Accurate Measurement of Human Vital Signs With Linear FMCW Radars Under Proximity Stationary Clutters

• Published in: IEEE transactions on biomedical circuits and systems Vol. 15; no. 6; pp. 1393 - 1404
• Main Authors: Liu, Jingtao, Li, Yuchen, Li, Changzhi, Gu, Changzhan, Mao, Jun-Fa
• Format: Journal Article
• Language: English
• Published: United States IEEE 01.12.2021; The Institute of Electrical and Electronics Engineers, Inc. (IEEE)

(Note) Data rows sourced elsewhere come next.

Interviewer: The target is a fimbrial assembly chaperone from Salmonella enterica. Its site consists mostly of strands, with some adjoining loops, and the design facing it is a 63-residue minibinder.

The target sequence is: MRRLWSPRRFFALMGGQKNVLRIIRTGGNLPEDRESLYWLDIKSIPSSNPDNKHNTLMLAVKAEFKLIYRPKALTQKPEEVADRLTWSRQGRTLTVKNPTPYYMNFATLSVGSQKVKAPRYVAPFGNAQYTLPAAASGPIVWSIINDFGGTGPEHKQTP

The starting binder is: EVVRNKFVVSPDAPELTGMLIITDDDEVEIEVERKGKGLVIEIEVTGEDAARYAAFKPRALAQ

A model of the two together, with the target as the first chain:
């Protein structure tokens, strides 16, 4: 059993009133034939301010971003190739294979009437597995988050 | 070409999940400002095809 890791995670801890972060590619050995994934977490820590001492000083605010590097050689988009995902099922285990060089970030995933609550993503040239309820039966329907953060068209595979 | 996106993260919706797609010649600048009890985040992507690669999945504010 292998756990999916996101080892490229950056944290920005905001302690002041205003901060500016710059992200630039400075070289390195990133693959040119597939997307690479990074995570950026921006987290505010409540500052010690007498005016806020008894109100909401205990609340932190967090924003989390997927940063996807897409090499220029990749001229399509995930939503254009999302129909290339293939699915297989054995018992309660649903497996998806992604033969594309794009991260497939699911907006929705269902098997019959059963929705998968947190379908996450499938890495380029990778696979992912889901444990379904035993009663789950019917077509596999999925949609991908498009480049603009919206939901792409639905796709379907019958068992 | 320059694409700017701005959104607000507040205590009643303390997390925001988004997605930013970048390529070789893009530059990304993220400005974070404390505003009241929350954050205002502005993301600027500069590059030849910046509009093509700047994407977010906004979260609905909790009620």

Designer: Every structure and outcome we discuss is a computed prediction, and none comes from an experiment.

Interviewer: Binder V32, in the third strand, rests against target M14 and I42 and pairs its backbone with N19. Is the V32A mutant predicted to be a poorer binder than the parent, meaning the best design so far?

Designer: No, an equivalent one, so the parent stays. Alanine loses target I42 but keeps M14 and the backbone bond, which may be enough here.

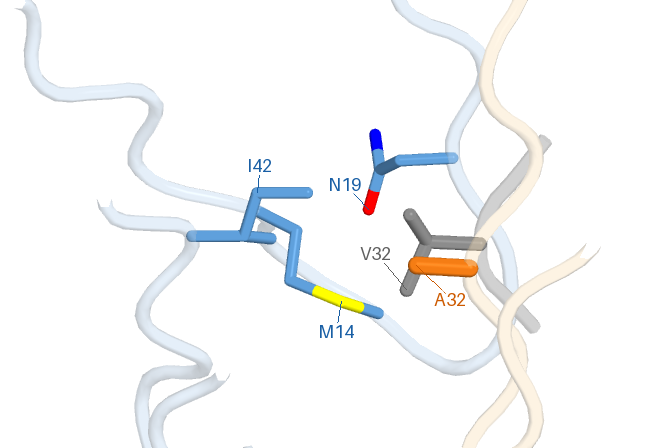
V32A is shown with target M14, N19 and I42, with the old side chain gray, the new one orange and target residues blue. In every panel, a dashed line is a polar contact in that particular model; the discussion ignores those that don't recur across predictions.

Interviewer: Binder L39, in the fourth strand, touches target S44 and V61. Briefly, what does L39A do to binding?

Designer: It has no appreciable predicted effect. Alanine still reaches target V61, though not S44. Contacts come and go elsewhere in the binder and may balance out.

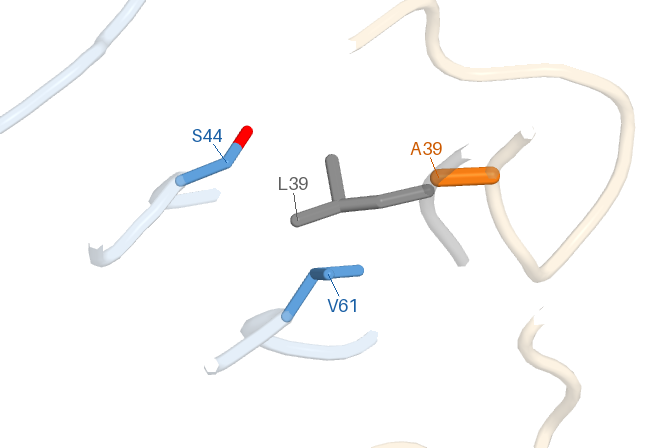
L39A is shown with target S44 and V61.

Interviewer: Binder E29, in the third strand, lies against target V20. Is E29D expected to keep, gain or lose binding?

• Subjects: Algorithms; Clutter; Continuous radiation; Direct current; FMCW radar; Frequency dependence; Heart Rate; Humans; Millimeter waves; Motion detection; motion sensing; Offsets; phase demodulation; Phase modulation; Proximity; quadrature I/Q; Quadratures; Radar; Radar clutter; Radar detection; Radar tracking; short-range; Signal Processing, Computer-Assisted; Synthesis; Theoretical analysis; vital sign; Vital Signs
• ISSN: 1932-4545; 1940-9990; 1940-9990
• DOI: 10.1109/TBCAS.2021.3123830

Vital sign detection using linear frequency-modulated continuous-wave (LFMCW) radar may be subject to the proximity stationary clutters. This paper presents a novel technique to synthesize the slow-time I / Q signals, which are equivalent to those in a single tone quadrature CW radar, from a single-channel LFMCW radar. It correlates the two types of radars in such a way that the proximity stationary clutters are translated to direct current (DC) offsets in the synthesized I / Q signals across slow-time. The circle-fitting based DC offsets calibration (DCcal) technique, which was developed for CW radar, can now be applied to eliminate the impact of the proximity stationary clutters in LFMCW radars for accurate vital sign detection. Moreover, the modified differentiate and cross-multiply (MDACM) algorithm can also be leveraged to eliminate the phase ambiguity issue. Thorough theoretical analysis and working principles are presented. Simulations are performed to validate the proposed technique. Moreover, exhaustive experiments are carried out with a millimeter-wave 79 GHz FMCW radar in the office environment. Mechanical vibration and vital signs are extracted with micrometer-level accuracy in the existence of proximity stationary clutters.